Jennifer- I just assumed when you talked about your daughter, she was young! Never occurred to me…

Duh…

Jennifer Biggs

Elizabeth, so far I’m pretty much of the opinion that they never grow up…

My daughter and I spend a lot of time together; she’s an only child and she lives nearby, plus she stayed with us a couple of months ago following knee surgery. That could well have been where you got the idea that she was young. In any event, she got TOO hearty a laugh from that.

Briefly, I want to mention again that it is the policy of the CA–and has been for several years now–that we don’t write negative restaurant reviews. If we have a bad meal, we pay and leave, and never write a word. The policy is not without flaw, but it also has merit. People presumably want to read about places we recommend instead of those we don’t like, right?

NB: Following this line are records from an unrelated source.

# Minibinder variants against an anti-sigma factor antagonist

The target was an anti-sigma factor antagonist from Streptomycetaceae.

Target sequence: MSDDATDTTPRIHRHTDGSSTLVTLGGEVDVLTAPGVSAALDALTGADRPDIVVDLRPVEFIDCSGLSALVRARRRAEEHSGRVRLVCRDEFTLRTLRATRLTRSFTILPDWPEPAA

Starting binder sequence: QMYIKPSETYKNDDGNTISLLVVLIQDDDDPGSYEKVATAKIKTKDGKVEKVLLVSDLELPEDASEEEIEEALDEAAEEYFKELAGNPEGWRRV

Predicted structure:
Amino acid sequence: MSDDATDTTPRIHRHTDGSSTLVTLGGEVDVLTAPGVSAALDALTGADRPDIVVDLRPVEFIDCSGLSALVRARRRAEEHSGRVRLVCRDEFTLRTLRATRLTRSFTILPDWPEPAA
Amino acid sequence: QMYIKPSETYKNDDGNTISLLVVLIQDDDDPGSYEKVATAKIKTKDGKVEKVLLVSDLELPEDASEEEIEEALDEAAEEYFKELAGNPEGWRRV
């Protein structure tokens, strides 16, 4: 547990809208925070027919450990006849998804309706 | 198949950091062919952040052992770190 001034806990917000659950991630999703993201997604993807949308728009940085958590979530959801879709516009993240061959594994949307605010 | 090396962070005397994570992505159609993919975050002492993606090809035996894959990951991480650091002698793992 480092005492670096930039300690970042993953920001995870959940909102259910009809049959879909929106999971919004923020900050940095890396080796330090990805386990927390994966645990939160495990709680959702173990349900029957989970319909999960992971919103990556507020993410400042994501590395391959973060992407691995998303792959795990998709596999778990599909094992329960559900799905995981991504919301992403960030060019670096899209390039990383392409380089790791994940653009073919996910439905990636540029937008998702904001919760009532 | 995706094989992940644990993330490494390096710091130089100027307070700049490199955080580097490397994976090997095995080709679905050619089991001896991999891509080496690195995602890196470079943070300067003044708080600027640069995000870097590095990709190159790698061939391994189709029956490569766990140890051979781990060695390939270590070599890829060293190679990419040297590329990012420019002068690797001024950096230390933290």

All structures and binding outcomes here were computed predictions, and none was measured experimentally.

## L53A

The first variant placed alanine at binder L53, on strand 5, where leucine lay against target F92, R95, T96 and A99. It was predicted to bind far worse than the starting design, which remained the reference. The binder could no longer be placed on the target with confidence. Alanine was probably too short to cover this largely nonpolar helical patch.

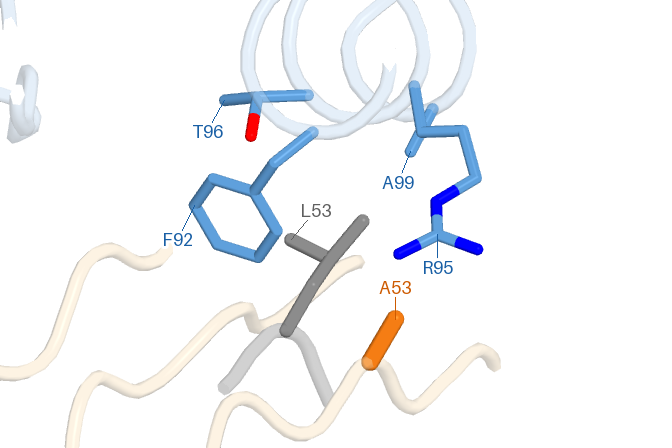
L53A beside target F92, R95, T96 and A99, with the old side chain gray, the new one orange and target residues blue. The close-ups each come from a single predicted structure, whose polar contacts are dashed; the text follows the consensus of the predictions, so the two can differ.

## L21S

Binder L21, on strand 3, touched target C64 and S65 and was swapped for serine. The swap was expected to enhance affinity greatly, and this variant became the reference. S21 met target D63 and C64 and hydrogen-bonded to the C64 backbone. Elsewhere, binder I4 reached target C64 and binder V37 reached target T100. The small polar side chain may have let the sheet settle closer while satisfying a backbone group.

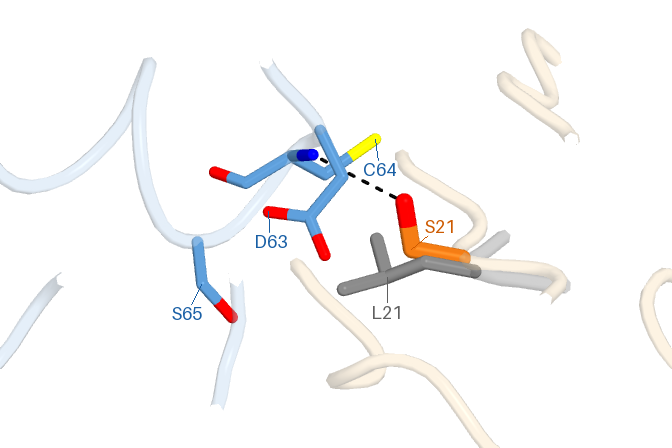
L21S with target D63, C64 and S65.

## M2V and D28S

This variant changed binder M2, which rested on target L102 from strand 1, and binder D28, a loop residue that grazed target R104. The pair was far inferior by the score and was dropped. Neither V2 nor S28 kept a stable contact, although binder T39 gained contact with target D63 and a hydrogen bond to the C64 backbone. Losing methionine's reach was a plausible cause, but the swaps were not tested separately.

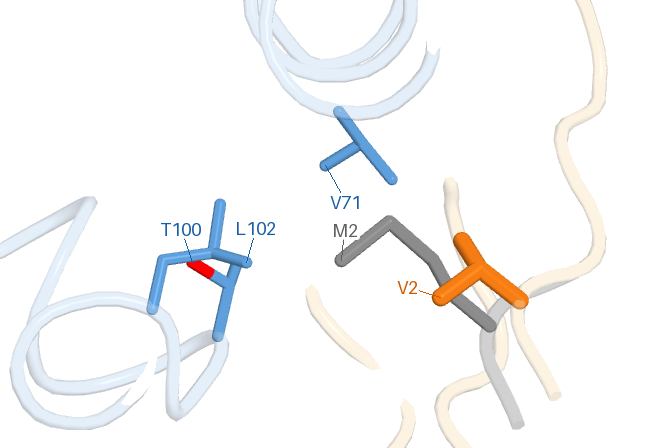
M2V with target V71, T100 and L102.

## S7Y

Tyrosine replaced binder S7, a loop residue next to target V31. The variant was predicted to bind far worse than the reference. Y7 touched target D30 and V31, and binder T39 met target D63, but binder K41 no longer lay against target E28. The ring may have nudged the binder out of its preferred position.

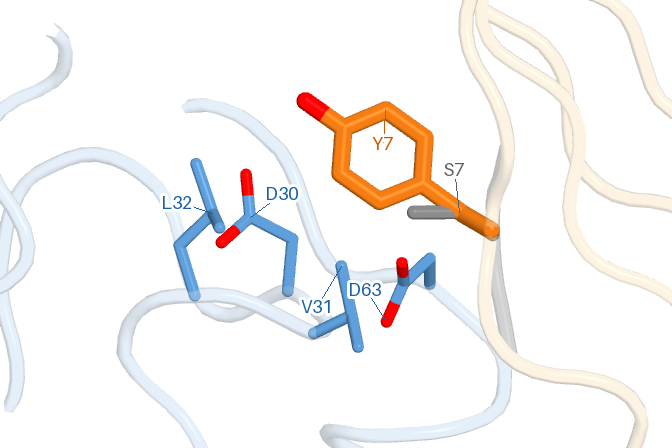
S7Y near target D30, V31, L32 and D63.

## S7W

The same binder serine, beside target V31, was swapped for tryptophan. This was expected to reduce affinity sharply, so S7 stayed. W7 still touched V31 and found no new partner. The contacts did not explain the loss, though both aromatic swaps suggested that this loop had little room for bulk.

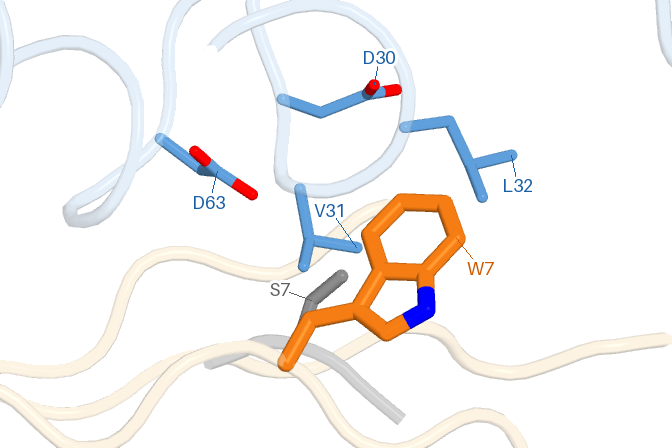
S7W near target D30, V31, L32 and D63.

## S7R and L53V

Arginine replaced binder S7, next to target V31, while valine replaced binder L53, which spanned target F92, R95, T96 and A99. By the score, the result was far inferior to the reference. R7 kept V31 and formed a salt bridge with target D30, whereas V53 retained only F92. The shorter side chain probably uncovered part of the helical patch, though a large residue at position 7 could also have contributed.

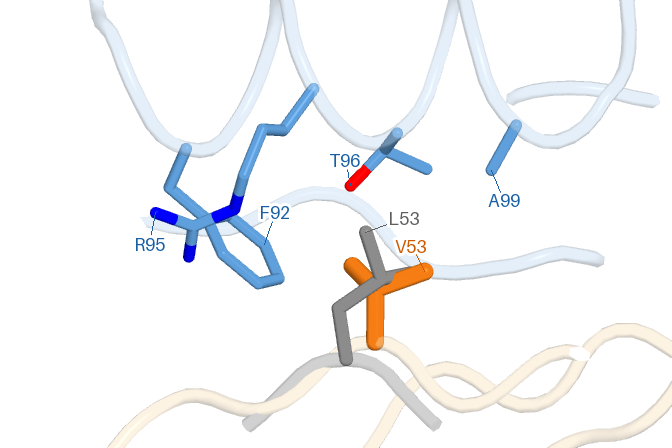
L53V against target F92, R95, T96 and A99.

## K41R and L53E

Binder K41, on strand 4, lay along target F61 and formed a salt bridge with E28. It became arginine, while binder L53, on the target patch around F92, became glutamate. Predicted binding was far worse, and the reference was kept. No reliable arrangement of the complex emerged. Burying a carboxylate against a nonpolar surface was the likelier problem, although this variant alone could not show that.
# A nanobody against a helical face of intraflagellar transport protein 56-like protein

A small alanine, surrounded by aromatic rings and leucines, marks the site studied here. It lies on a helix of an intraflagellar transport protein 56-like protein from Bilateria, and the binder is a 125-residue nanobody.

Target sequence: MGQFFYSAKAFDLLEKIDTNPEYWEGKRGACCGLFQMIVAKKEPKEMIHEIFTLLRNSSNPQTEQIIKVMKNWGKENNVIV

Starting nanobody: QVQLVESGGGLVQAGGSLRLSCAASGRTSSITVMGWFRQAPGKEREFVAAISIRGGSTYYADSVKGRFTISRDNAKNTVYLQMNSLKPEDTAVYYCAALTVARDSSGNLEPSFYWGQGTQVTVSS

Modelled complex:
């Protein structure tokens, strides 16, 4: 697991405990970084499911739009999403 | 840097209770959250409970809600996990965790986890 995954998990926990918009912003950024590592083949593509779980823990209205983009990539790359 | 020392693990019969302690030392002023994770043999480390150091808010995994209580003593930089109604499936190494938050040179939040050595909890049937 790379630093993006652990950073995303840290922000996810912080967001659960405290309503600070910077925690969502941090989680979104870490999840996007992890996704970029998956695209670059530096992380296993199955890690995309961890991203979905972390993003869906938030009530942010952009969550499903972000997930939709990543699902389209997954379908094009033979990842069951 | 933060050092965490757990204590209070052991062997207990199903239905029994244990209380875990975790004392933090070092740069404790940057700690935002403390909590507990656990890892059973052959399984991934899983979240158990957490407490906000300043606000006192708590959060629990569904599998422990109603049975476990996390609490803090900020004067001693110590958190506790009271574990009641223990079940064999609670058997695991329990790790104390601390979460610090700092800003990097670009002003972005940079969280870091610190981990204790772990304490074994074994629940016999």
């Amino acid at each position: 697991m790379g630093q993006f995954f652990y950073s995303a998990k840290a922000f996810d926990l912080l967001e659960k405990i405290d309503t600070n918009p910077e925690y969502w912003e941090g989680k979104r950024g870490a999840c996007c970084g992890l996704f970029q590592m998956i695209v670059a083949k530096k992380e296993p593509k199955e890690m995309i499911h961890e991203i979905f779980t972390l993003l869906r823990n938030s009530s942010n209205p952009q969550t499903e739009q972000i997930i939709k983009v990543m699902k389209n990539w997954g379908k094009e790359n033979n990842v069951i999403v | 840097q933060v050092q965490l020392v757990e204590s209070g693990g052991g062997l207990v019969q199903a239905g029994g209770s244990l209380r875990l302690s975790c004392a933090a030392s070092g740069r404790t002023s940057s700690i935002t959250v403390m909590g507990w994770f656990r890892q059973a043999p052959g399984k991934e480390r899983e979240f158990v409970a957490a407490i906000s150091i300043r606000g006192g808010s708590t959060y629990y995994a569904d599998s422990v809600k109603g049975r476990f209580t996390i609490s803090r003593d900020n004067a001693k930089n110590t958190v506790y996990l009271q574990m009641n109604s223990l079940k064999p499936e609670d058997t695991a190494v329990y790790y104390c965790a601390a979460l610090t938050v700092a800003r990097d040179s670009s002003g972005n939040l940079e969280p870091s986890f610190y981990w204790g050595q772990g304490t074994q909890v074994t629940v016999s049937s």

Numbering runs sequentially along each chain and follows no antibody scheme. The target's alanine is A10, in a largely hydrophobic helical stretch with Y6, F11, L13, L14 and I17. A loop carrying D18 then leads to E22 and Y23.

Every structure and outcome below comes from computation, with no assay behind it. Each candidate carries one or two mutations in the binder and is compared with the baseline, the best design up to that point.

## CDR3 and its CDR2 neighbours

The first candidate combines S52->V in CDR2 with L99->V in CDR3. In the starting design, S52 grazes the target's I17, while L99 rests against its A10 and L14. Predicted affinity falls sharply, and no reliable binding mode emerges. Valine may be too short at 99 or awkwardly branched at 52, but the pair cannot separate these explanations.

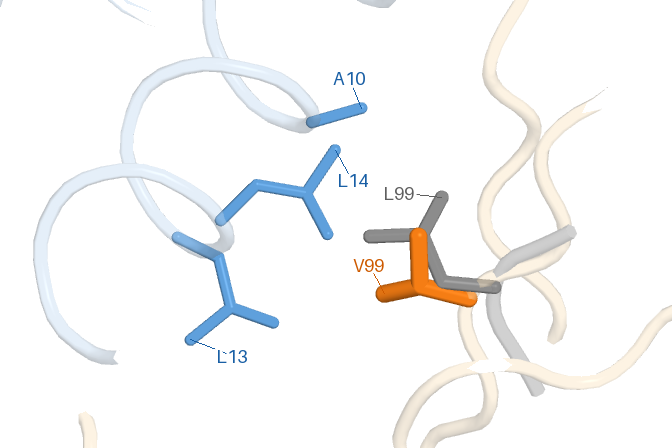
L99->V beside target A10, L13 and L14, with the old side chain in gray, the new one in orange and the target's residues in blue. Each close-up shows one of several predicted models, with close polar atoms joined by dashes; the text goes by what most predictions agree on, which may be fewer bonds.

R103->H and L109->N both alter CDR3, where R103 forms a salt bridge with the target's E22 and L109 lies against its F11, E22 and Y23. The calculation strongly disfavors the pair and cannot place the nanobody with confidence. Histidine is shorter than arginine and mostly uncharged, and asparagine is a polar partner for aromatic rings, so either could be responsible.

There will be an adjustment to the stars coming, and I’ll continue to review restaurants. I’ll be on my own for the time being, but hopefully there will be two of us again soon.

fredric koeppel

Holy moly, my last review ran a brief five days ago and already you’re changing the star system? is there no respect?

Jennifer Biggs

He’s messin’ with us. We’ve had many a discussion over the stars. In fact, there was a time when FK did reviews without stars, period. But now everyone wants info at a glance, I guess–although many people have never taken the time to understand what the stars mean. Even in my short career I’ve had hateful emails and phone calls (OK, short as a dining reviewer–it’s been plenty long otherwise) about the stars. I gave one star to Kaloum, an African restaurant on Winchester that serves food good enough to warrant a review but had consistency and service issues. You’da thunk I killed a puppy! (Speaking of, anyone looking for a great pup I found that desperately needs a home??? Say the word and I’ll send pics…)

Kara

Jennifer,
You mention that the CA doesn’t allow negative reviews, but I know I’ve read reviews written by FK that were not favorable. Maybe not “I will never set foot in this place again”, but reviews most people would call negative. Your statement confuses me.

Fredric Koeppel

Hi, Kara, I don’t blame you for being confused. I used to write negative reviews when I thought they were justified, but the policy changed in 2003, and the Playbbok began running reviews only of restaurants that we could recommend, even if only minimally. Remember: One Star means Good!

yeah, Jennifer, I was only joshin’!

Lisa

I have always enjoyed reading your reviews. It’s been a great 9 years that I have lived in Memphis, you introduced me to all the restaurants I love today. I will miss your reviews!

melissa

Boy, FK and LL must be (and are, from my experience) standouts to get this level of praise and vitriol. I will miss reading your witty (and on target) restaurant reviews, and I can’t wait to see what you come up with next.